BEGIN DATA SUPPLIED
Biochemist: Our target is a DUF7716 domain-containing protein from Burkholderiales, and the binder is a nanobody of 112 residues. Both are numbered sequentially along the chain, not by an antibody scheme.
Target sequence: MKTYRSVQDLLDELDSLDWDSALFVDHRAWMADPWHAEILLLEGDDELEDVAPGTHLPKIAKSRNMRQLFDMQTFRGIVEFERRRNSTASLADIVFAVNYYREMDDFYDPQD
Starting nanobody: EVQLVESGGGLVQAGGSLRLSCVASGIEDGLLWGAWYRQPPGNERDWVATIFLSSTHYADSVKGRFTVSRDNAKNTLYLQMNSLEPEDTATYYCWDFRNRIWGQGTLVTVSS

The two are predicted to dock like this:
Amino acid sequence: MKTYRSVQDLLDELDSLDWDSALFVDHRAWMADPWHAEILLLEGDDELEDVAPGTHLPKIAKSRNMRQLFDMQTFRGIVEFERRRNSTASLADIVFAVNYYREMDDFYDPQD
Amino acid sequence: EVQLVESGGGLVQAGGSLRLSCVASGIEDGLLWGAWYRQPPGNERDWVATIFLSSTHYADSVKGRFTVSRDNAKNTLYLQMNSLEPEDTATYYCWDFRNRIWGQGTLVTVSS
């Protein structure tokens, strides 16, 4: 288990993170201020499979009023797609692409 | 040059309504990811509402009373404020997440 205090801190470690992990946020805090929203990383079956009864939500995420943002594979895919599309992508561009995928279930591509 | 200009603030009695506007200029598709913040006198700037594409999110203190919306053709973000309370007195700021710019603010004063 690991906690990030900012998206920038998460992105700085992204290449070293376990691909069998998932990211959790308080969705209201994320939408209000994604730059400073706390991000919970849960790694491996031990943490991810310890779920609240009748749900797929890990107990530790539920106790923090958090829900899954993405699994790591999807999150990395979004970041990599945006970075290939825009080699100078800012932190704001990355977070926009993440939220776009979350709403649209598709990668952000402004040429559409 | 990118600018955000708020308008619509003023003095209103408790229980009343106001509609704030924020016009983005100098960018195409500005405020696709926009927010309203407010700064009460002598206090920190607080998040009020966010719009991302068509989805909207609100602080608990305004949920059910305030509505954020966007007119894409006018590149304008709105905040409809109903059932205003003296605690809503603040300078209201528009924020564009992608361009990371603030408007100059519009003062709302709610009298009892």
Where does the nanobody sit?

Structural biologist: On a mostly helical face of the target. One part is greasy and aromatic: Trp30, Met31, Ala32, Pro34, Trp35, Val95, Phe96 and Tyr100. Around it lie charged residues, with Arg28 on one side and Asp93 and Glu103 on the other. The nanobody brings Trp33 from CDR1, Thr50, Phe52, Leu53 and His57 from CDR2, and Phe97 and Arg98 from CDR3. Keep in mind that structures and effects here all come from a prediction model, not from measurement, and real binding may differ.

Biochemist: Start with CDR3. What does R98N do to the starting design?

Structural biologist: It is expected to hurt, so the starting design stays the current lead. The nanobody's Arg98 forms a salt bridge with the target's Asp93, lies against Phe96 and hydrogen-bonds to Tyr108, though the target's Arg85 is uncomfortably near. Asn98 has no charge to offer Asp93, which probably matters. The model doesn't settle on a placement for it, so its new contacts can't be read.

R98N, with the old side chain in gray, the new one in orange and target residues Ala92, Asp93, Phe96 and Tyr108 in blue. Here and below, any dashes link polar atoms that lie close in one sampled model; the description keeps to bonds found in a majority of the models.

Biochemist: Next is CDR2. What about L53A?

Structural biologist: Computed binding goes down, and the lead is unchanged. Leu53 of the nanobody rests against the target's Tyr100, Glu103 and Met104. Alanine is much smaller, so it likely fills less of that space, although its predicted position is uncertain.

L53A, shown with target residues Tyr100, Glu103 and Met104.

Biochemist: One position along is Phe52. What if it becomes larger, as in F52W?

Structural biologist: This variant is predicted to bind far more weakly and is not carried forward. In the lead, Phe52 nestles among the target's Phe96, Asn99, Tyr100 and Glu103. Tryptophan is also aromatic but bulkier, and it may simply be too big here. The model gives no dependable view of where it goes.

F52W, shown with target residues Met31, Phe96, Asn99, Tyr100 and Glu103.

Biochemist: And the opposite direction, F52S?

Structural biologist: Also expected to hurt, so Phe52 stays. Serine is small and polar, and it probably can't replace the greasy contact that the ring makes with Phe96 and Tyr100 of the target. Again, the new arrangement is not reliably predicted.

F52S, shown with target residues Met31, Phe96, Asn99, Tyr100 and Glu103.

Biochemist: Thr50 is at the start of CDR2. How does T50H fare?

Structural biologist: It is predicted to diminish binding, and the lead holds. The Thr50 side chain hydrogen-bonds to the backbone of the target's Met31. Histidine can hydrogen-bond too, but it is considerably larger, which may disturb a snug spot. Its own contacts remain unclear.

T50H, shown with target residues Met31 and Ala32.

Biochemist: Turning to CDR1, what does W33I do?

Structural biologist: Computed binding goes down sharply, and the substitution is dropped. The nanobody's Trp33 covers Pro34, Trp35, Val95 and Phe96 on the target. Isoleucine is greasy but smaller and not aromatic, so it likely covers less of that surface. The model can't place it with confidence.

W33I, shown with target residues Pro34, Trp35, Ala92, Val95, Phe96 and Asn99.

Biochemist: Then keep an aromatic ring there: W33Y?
END DATA SUPPLIED
INSTRUCTIONS TO FOLLOW
Going back to the entries above, set down exactly the lines that begin at the one with "structure tokens, strides" and end at the one with "Where does the nanobody sit?", both included, and nothing else.

TASK SOLUTION
């Protein structure tokens, strides 16, 4: 288990993170201020499979009023797609692409 | 040059309504990811509402009373404020997440 205090801190470690992990946020805090929203990383079956009864939500995420943002594979895919599309992508561009995928279930591509 | 200009603030009695506007200029598709913040006198700037594409999110203190919306053709973000309370007195700021710019603010004063 690991906690990030900012998206920038998460992105700085992204290449070293376990691909069998998932990211959790308080969705209201994320939408209000994604730059400073706390991000919970849960790694491996031990943490991810310890779920609240009748749900797929890990107990530790539920106790923090958090829900899954993405699994790591999807999150990395979004970041990599945006970075290939825009080699100078800012932190704001990355977070926009993440939220776009979350709403649209598709990668952000402004040429559409 | 990118600018955000708020308008619509003023003095209103408790229980009343106001509609704030924020016009983005100098960018195409500005405020696709926009927010309203407010700064009460002598206090920190607080998040009020966010719009991302068509989805909207609100602080608990305004949920059910305030509505954020966007007119894409006018590149304008709105905040409809109903059932205003003296605690809503603040300078209201528009924020564009992608361009990371603030408007100059519009003062709302709610009298009892």
Where does the nanobody sit?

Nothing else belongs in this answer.